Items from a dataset
= = = = =

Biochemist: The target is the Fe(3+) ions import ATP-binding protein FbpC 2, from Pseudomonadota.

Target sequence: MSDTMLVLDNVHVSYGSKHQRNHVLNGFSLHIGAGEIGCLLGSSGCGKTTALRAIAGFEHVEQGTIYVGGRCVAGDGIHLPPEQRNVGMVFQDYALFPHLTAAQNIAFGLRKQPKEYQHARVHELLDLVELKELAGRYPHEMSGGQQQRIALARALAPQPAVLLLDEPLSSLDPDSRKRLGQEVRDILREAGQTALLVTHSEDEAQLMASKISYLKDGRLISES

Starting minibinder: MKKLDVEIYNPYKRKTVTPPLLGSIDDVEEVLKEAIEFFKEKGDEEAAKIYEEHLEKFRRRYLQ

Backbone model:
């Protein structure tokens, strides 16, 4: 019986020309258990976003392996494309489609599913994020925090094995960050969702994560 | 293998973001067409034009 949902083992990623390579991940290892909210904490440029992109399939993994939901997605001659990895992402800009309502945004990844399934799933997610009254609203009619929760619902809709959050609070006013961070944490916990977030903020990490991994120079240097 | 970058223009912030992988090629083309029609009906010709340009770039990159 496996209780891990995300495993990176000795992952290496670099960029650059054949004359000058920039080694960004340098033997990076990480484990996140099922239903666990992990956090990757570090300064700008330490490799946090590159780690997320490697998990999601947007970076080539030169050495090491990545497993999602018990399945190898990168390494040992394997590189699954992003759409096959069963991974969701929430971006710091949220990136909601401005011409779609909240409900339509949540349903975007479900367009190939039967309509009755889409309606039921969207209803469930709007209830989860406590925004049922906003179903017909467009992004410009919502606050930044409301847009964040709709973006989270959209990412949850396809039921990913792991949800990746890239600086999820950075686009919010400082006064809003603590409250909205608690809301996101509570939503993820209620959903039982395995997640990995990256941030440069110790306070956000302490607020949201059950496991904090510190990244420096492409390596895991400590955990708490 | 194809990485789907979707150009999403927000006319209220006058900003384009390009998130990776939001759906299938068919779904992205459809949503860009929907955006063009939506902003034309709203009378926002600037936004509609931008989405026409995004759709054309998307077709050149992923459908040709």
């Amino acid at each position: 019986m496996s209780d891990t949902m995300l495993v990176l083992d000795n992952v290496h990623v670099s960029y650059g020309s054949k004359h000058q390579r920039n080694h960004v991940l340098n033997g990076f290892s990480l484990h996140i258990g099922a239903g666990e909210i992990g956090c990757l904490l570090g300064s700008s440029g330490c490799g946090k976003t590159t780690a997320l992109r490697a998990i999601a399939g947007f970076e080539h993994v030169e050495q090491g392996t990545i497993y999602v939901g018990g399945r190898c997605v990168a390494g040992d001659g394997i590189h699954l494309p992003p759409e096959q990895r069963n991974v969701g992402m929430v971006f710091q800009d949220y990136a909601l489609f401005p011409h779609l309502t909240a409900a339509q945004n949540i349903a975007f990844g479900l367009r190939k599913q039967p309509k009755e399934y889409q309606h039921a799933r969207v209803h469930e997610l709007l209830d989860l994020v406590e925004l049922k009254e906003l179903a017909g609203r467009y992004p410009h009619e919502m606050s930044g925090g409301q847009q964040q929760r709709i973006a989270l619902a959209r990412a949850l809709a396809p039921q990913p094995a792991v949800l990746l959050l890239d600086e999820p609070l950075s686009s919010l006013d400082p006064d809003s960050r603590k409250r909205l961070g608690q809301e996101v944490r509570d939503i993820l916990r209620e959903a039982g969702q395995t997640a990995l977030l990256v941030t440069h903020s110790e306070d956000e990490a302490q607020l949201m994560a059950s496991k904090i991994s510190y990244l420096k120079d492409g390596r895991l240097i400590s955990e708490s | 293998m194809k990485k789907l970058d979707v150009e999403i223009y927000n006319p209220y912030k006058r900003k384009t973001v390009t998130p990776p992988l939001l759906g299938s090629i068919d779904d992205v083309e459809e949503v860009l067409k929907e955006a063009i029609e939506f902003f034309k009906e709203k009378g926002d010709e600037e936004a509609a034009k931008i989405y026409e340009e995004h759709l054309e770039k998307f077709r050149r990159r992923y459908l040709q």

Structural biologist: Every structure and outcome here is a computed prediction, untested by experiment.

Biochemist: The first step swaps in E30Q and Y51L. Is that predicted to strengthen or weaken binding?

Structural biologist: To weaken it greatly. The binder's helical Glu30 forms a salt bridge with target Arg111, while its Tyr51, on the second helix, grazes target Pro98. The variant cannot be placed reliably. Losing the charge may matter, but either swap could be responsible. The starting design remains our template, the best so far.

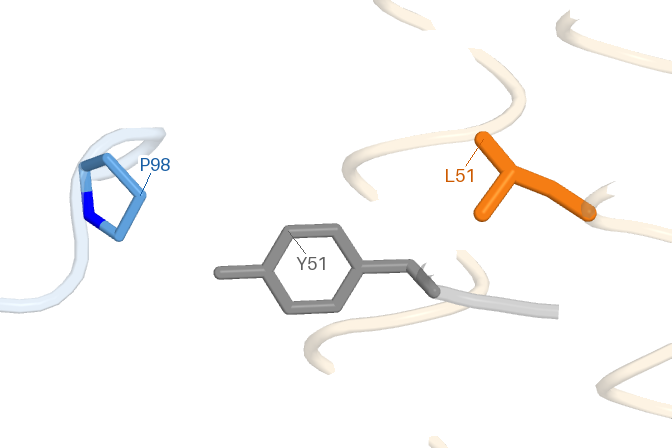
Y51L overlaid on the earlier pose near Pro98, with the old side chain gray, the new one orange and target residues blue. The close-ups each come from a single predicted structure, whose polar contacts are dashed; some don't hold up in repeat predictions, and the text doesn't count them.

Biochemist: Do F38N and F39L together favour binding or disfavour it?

= = = = =

WHAT THE EXERCISE ASKS: All of the data above should be printed again exactly, though none of the pictures belong in the copy.

RESPONSE BELOW:
Biochemist: The target is the Fe(3+) ions import ATP-binding protein FbpC 2, from Pseudomonadota.

Target sequence: MSDTMLVLDNVHVSYGSKHQRNHVLNGFSLHIGAGEIGCLLGSSGCGKTTALRAIAGFEHVEQGTIYVGGRCVAGDGIHLPPEQRNVGMVFQDYALFPHLTAAQNIAFGLRKQPKEYQHARVHELLDLVELKELAGRYPHEMSGGQQQRIALARALAPQPAVLLLDEPLSSLDPDSRKRLGQEVRDILREAGQTALLVTHSEDEAQLMASKISYLKDGRLISES

Starting minibinder: MKKLDVEIYNPYKRKTVTPPLLGSIDDVEEVLKEAIEFFKEKGDEEAAKIYEEHLEKFRRRYLQ

Backbone model:
């Protein structure tokens, strides 16, 4: 019986020309258990976003392996494309489609599913994020925090094995960050969702994560 | 293998973001067409034009 949902083992990623390579991940290892909210904490440029992109399939993994939901997605001659990895992402800009309502945004990844399934799933997610009254609203009619929760619902809709959050609070006013961070944490916990977030903020990490991994120079240097 | 970058223009912030992988090629083309029609009906010709340009770039990159 496996209780891990995300495993990176000795992952290496670099960029650059054949004359000058920039080694960004340098033997990076990480484990996140099922239903666990992990956090990757570090300064700008330490490799946090590159780690997320490697998990999601947007970076080539030169050495090491990545497993999602018990399945190898990168390494040992394997590189699954992003759409096959069963991974969701929430971006710091949220990136909601401005011409779609909240409900339509949540349903975007479900367009190939039967309509009755889409309606039921969207209803469930709007209830989860406590925004049922906003179903017909467009992004410009919502606050930044409301847009964040709709973006989270959209990412949850396809039921990913792991949800990746890239600086999820950075686009919010400082006064809003603590409250909205608690809301996101509570939503993820209620959903039982395995997640990995990256941030440069110790306070956000302490607020949201059950496991904090510190990244420096492409390596895991400590955990708490 | 194809990485789907979707150009999403927000006319209220006058900003384009390009998130990776939001759906299938068919779904992205459809949503860009929907955006063009939506902003034309709203009378926002600037936004509609931008989405026409995004759709054309998307077709050149992923459908040709």
């Amino acid at each position: 019986m496996s209780d891990t949902m995300l495993v990176l083992d000795n992952v290496h990623v670099s960029y650059g020309s054949k004359h000058q390579r920039n080694h960004v991940l340098n033997g990076f290892s990480l484990h996140i258990g099922a239903g666990e909210i992990g956090c990757l904490l570090g300064s700008s440029g330490c490799g946090k976003t590159t780690a997320l992109r490697a998990i999601a399939g947007f970076e080539h993994v030169e050495q090491g392996t990545i497993y999602v939901g018990g399945r190898c997605v990168a390494g040992d001659g394997i590189h699954l494309p992003p759409e096959q990895r069963n991974v969701g992402m929430v971006f710091q800009d949220y990136a909601l489609f401005p011409h779609l309502t909240a409900a339509q945004n949540i349903a975007f990844g479900l367009r190939k599913q039967p309509k009755e399934y889409q309606h039921a799933r969207v209803h469930e997610l709007l209830d989860l994020v406590e925004l049922k009254e906003l179903a017909g609203r467009y992004p410009h009619e919502m606050s930044g925090g409301q847009q964040q929760r709709i973006a989270l619902a959209r990412a949850l809709a396809p039921q990913p094995a792991v949800l990746l959050l890239d600086e999820p609070l950075s686009s919010l006013d400082p006064d809003s960050r603590k409250r909205l961070g608690q809301e996101v944490r509570d939503i993820l916990r209620e959903a039982g969702q395995t997640a990995l977030l990256v941030t440069h903020s110790e306070d956000e990490a302490q607020l949201m994560a059950s496991k904090i991994s510190y990244l420096k120079d492409g390596r895991l240097i400590s955990e708490s | 293998m194809k990485k789907l970058d979707v150009e999403i223009y927000n006319p209220y912030k006058r900003k384009t973001v390009t998130p990776p992988l939001l759906g299938s090629i068919d779904d992205v083309e459809e949503v860009l067409k929907e955006a063009i029609e939506f902003f034309k009906e709203k009378g926002d010709e600037e936004a509609a034009k931008i989405y026409e340009e995004h759709l054309e770039k998307f077709r050149r990159r992923y459908l040709q």

Structural biologist: Every structure and outcome here is a computed prediction, untested by experiment.

Biochemist: The first step swaps in E30Q and Y51L. Is that predicted to strengthen or weaken binding?

Structural biologist: To weaken it greatly. The binder's helical Glu30 forms a salt bridge with target Arg111, while its Tyr51, on the second helix, grazes target Pro98. The variant cannot be placed reliably. Losing the charge may matter, but either swap could be responsible. The starting design remains our template, the best so far.

Y51L overlaid on the earlier pose near Pro98, with the old side chain gray, the new one orange and target residues blue. The close-ups each come from a single predicted structure, whose polar contacts are dashed; some don't hold up in repeat predictions, and the text doesn't count them.

Biochemist: Do F38N and F39L together favour binding or disfavour it?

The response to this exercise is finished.